_Task_
Lift out all lines below that contain "remains".

*** Block opens ***

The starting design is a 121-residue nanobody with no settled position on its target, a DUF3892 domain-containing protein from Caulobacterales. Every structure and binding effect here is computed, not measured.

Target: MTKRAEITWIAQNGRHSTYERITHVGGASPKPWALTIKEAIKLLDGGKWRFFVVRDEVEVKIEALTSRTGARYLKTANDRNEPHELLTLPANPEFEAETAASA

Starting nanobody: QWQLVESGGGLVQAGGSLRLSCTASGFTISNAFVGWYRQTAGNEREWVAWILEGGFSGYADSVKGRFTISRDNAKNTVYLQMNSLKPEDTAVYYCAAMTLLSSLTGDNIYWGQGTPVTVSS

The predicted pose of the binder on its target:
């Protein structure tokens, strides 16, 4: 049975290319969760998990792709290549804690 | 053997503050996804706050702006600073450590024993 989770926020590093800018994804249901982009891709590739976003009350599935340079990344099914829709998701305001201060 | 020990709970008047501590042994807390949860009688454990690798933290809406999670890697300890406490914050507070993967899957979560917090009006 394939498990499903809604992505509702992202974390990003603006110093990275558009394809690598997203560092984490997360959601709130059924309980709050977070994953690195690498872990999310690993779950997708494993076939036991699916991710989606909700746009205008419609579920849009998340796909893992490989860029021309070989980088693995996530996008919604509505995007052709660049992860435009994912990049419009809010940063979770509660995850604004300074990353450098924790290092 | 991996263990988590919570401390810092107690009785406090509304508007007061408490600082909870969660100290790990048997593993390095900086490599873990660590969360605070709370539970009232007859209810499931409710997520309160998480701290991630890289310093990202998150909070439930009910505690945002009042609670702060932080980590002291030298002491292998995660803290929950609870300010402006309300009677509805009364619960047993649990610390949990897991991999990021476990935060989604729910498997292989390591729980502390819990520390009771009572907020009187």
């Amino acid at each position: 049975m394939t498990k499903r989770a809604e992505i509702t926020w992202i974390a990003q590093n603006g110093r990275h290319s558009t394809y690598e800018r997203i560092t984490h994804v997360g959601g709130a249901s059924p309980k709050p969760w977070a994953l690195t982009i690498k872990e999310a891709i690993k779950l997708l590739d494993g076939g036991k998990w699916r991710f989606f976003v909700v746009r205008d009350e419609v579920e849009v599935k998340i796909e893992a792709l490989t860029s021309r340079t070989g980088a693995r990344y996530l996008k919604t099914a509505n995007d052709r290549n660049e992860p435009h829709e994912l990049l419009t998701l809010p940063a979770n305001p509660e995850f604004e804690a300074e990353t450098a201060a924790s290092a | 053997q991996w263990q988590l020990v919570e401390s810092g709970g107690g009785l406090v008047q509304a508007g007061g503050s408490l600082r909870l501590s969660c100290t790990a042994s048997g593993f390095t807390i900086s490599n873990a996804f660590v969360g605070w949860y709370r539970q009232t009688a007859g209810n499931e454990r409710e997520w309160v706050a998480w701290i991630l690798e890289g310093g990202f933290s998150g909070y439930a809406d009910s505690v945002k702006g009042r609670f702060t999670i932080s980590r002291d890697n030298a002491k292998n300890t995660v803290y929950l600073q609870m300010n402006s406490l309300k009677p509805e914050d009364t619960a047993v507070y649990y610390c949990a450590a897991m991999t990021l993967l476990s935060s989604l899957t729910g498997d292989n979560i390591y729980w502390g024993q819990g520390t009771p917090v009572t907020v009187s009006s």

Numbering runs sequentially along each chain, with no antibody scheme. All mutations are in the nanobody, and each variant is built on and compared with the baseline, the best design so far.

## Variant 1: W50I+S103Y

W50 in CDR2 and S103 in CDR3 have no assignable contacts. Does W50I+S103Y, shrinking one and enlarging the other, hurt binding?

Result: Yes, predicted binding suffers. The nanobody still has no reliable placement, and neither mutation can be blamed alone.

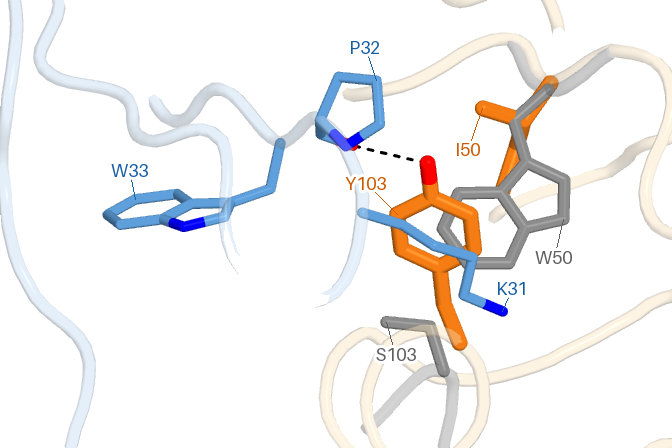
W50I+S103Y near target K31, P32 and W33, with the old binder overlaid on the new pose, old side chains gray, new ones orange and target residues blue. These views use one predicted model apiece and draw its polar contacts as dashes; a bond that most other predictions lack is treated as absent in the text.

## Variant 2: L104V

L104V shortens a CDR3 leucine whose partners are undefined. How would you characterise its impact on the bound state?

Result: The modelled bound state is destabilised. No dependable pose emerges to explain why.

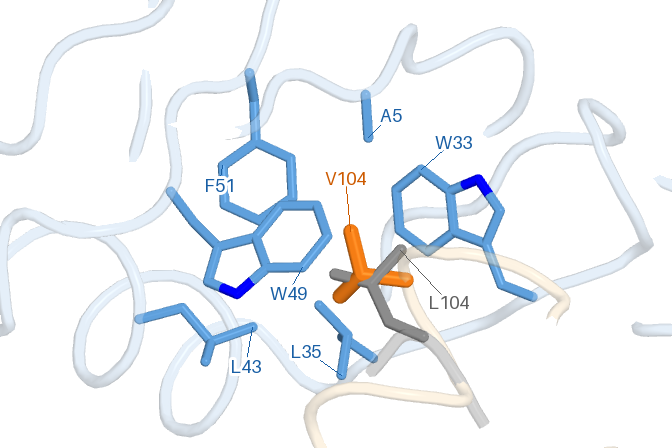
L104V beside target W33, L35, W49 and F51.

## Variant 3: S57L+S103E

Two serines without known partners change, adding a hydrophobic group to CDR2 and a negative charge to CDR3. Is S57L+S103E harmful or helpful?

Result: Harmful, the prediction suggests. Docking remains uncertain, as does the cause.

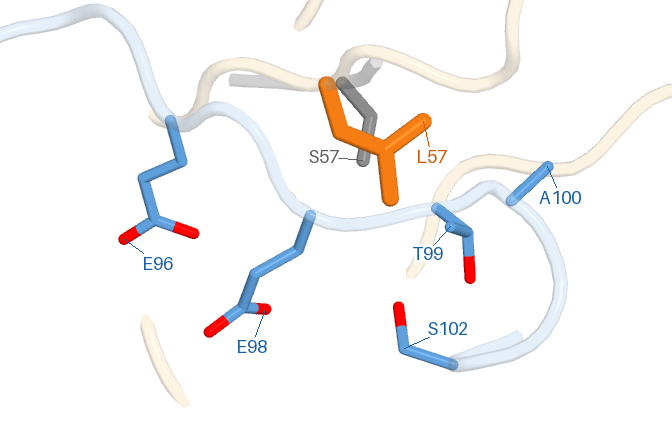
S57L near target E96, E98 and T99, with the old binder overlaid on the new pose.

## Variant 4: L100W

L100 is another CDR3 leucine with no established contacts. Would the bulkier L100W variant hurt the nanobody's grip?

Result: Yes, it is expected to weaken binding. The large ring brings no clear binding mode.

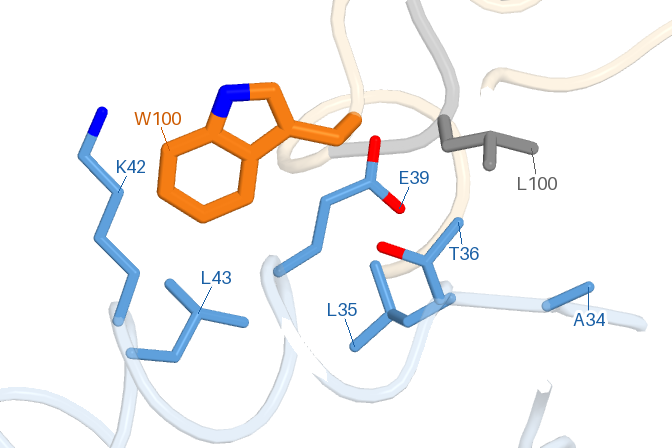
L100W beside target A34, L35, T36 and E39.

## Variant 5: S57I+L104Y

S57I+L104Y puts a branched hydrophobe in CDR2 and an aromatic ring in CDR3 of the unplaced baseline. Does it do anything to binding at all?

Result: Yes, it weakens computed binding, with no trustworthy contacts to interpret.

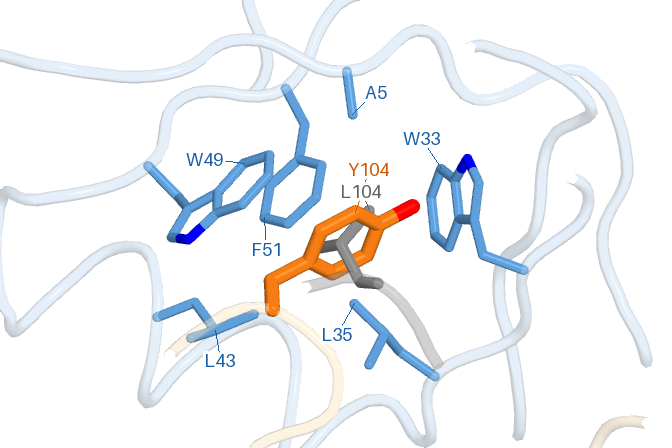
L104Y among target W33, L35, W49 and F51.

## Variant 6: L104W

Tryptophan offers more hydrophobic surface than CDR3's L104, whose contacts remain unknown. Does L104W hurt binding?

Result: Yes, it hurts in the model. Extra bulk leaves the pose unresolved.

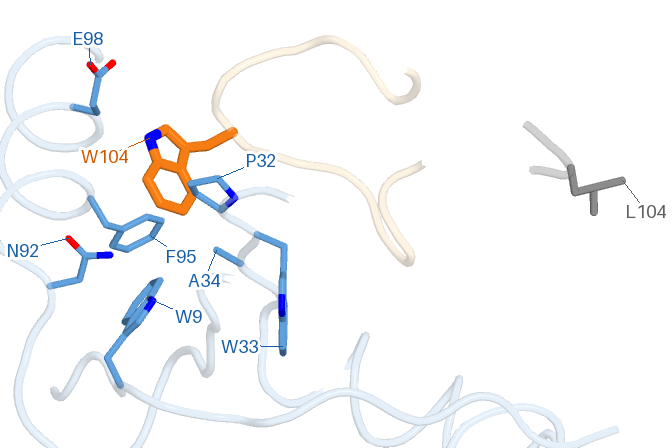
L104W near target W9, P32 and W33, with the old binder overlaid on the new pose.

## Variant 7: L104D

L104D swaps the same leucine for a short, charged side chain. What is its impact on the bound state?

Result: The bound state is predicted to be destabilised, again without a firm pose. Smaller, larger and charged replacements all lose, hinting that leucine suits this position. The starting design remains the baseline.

*** Block closes ***

_Finished exercise_
Result: Harmful, the prediction suggests. Docking remains uncertain, as does the cause.
Result: The bound state is predicted to be destabilised, again without a firm pose. Smaller, larger and charged replacements all lose, hinting that leucine suits this position. The starting design remains the baseline.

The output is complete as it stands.